> Task description: Check each line of the listing below for the string "family", then give only the number of lines where it occurs.
________________________
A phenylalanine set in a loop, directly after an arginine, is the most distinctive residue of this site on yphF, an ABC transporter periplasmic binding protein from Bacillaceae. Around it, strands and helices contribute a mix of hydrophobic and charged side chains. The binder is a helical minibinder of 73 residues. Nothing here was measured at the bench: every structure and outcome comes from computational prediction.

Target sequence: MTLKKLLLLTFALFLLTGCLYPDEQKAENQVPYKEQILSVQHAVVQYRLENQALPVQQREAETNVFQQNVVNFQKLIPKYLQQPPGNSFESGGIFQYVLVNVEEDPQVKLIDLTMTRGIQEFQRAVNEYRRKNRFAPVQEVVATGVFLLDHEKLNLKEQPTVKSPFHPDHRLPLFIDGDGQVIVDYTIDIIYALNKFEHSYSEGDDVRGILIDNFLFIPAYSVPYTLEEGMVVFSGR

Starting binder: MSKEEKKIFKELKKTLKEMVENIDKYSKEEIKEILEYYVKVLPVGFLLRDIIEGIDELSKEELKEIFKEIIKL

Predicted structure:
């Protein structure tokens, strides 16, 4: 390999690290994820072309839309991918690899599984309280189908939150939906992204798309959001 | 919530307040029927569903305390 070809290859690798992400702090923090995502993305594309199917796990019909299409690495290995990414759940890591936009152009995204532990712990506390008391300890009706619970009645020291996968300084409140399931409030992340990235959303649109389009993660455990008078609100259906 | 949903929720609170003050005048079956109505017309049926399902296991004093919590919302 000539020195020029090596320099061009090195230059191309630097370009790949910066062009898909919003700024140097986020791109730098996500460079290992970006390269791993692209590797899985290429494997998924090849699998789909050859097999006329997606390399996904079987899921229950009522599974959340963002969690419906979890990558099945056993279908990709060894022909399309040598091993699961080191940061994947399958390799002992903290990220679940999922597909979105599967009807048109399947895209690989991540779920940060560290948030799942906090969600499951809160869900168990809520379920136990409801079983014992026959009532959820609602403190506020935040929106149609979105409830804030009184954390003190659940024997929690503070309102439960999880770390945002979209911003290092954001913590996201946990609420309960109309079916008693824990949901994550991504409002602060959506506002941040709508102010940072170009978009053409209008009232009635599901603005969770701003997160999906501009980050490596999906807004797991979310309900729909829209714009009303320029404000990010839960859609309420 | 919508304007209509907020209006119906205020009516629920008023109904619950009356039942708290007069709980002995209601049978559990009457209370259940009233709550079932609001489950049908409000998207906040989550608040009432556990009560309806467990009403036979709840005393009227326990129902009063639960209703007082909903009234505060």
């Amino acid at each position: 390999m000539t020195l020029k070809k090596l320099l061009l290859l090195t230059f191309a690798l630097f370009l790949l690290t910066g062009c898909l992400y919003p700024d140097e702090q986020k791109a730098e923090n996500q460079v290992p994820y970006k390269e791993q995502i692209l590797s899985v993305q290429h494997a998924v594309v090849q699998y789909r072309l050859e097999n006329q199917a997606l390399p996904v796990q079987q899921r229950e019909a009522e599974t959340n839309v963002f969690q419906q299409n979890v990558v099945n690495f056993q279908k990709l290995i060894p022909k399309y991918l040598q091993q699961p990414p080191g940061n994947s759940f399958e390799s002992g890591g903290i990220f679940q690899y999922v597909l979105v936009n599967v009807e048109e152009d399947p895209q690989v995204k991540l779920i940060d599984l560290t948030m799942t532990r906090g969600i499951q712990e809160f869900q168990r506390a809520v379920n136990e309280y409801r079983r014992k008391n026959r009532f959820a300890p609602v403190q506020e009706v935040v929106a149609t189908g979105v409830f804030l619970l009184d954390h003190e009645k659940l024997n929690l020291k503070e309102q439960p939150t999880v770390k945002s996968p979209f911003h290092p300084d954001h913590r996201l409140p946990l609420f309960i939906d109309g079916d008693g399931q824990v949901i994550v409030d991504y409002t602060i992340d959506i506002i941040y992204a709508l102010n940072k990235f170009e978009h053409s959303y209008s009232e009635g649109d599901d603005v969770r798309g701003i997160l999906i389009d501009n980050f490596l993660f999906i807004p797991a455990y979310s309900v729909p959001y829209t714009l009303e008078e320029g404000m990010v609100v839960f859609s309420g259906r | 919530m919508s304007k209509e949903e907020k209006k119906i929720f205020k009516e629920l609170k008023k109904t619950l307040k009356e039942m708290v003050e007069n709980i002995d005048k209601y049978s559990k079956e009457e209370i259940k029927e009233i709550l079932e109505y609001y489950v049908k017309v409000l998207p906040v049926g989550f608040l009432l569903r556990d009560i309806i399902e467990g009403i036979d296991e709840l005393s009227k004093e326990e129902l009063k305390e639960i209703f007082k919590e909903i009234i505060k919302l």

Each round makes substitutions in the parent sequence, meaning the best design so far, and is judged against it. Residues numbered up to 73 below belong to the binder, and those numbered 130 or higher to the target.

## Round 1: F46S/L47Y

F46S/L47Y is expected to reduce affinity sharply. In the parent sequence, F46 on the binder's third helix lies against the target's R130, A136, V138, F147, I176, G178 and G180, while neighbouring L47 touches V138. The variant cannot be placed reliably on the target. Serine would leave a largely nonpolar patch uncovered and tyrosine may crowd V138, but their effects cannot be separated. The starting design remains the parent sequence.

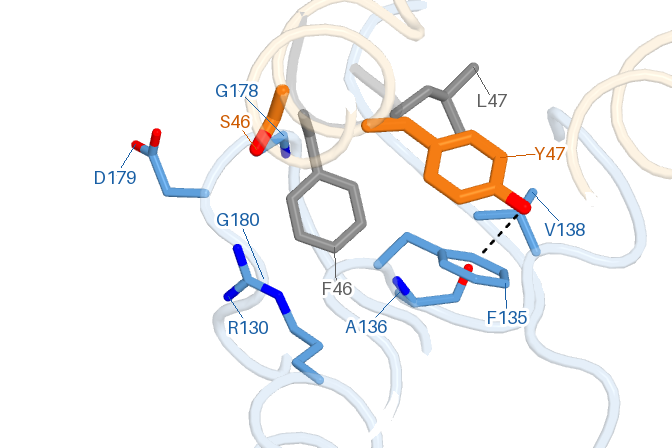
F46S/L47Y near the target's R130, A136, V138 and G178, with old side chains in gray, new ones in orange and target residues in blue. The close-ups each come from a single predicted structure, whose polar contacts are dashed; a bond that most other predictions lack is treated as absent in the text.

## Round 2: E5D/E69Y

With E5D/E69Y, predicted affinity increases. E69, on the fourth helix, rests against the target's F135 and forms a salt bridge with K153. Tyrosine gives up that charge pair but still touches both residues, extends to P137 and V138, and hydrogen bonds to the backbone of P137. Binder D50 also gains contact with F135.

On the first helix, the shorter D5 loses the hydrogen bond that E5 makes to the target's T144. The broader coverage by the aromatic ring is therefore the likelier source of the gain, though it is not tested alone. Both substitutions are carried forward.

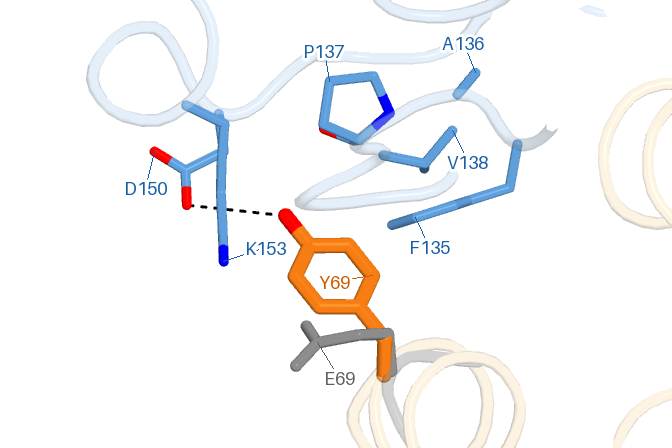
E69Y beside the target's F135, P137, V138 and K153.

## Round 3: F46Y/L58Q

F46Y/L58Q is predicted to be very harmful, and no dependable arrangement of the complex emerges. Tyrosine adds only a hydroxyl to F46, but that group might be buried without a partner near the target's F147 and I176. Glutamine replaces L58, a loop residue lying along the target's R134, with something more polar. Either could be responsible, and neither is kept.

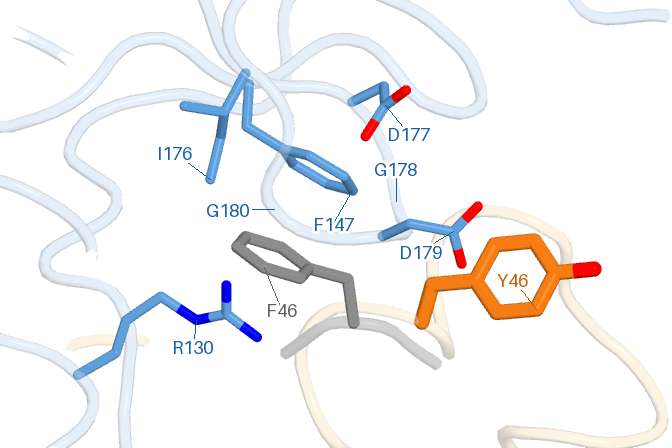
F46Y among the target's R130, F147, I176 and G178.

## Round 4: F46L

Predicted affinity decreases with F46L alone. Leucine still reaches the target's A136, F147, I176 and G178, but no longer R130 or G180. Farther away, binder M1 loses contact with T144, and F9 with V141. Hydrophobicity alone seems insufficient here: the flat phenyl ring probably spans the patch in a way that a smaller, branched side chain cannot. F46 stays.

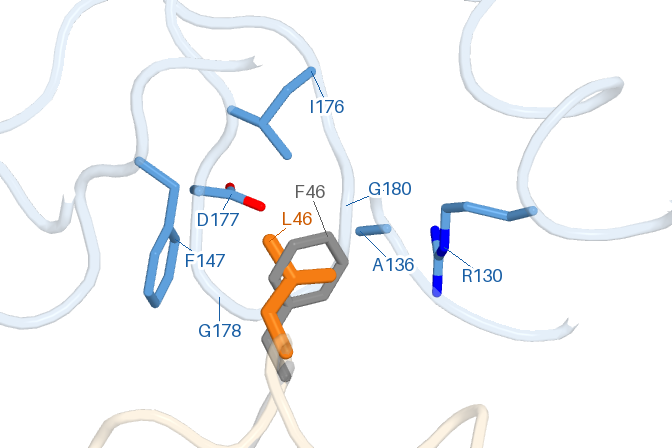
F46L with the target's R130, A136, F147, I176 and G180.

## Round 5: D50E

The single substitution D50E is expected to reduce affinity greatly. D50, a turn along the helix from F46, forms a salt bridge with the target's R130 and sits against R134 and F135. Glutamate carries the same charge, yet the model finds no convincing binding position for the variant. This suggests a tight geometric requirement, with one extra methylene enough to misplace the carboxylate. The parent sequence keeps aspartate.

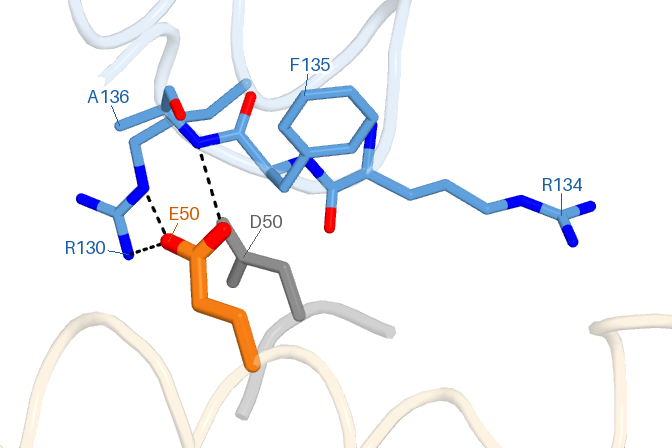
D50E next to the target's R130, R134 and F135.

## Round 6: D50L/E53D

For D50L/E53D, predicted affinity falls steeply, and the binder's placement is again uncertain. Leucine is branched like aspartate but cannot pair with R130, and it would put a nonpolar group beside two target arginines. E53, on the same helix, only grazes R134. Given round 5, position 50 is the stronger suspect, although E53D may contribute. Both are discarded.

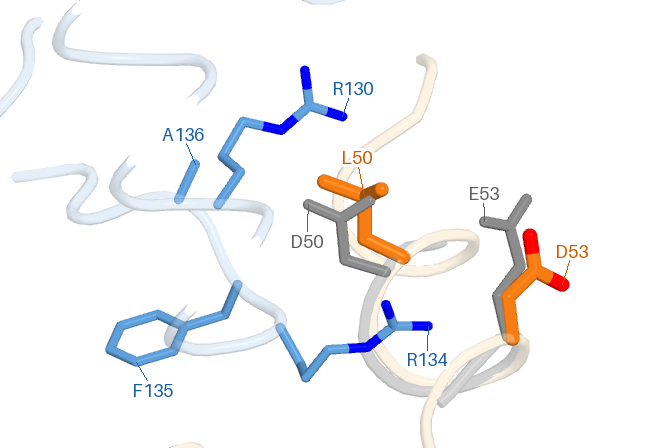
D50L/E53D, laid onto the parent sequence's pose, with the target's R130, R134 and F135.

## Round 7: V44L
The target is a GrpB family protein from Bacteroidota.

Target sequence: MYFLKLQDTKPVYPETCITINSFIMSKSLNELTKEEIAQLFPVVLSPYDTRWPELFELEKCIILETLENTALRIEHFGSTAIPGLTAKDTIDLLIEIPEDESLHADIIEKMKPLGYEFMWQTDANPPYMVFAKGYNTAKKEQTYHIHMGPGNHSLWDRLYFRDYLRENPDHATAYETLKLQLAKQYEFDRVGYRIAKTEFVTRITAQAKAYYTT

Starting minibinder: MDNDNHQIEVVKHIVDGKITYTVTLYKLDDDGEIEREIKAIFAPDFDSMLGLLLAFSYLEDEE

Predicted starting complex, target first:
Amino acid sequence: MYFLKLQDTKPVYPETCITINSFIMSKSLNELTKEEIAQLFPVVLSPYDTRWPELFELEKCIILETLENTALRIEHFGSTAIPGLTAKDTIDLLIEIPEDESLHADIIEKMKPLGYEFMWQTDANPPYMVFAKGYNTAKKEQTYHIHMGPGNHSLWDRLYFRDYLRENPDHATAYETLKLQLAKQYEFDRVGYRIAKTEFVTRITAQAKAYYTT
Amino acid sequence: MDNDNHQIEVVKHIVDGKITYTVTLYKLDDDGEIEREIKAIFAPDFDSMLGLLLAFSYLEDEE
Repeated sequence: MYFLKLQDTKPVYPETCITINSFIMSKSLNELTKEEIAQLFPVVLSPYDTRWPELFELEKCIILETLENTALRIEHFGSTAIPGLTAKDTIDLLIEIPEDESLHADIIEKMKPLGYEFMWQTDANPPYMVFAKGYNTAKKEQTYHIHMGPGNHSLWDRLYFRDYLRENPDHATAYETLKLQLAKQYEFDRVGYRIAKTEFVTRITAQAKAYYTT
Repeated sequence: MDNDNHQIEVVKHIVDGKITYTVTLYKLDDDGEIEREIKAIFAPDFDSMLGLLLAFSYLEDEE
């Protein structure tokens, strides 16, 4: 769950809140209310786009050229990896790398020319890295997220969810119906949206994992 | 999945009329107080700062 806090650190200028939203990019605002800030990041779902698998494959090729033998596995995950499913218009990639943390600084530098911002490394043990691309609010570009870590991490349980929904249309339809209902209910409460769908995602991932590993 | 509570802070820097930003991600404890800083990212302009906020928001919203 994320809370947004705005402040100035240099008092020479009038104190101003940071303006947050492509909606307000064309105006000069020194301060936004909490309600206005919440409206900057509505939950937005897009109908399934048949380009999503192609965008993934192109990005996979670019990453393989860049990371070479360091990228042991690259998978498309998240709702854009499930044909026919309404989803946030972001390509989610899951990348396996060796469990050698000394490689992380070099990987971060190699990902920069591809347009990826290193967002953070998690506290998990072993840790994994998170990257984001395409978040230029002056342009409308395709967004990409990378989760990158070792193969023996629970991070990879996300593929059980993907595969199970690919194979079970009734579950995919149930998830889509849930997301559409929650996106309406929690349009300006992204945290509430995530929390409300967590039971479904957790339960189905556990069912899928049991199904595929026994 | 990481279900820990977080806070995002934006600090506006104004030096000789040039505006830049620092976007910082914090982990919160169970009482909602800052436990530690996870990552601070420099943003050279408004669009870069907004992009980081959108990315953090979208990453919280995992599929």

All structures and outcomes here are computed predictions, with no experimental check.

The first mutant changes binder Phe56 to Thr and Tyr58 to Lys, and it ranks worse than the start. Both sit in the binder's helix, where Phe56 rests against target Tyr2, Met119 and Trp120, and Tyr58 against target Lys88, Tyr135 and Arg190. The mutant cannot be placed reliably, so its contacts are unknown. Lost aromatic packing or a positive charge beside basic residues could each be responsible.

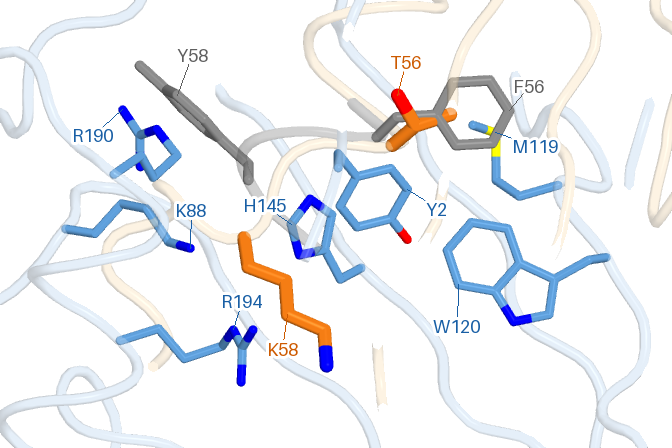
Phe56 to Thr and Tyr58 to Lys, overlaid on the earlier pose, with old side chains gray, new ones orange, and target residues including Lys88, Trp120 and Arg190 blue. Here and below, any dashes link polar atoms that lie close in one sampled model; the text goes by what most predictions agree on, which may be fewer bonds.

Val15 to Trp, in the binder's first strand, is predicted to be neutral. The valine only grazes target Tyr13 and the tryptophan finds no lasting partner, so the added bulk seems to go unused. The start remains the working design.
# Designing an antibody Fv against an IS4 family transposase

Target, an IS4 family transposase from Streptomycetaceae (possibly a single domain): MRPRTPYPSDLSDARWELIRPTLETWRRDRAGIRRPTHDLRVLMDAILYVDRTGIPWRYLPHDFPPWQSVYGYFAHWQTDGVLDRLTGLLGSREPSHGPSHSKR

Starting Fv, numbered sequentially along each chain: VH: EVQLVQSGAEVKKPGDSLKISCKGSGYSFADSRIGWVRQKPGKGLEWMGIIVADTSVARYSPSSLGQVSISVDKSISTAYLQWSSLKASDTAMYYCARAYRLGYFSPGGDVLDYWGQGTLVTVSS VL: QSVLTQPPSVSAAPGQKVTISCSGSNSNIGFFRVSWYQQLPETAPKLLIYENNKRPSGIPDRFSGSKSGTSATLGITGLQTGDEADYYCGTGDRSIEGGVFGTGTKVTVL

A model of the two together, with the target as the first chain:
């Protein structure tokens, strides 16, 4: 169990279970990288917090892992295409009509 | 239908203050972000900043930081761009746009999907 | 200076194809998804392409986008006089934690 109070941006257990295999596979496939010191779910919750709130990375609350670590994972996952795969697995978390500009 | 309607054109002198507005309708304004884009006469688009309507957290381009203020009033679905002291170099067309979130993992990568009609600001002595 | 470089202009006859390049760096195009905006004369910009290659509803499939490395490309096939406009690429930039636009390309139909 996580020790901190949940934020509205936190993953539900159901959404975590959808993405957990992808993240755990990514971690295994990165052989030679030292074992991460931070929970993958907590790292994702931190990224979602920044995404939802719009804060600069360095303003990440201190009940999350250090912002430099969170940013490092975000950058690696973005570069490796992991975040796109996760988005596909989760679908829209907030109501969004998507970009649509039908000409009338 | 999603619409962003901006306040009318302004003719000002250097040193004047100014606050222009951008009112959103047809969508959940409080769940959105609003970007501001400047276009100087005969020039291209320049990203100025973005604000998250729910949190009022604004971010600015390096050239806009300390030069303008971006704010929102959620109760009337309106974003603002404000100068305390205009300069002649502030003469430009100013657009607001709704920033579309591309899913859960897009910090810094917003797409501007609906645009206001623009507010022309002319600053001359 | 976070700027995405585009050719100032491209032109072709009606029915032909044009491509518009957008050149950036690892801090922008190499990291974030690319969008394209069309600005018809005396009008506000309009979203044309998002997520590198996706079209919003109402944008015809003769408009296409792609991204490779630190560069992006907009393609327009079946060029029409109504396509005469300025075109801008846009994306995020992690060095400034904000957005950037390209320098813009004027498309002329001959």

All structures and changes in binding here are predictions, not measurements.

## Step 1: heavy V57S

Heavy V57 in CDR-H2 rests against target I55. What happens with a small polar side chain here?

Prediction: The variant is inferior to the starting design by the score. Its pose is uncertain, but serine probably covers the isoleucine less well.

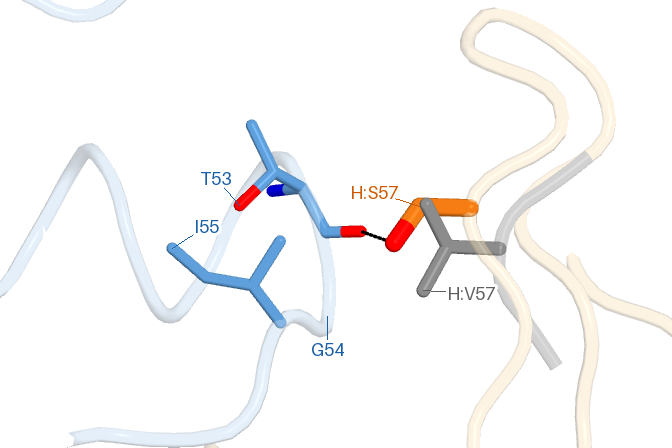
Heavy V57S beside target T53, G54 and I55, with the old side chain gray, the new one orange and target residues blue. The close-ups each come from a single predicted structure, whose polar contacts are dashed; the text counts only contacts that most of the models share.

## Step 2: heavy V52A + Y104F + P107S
________________________
> Answer section: 3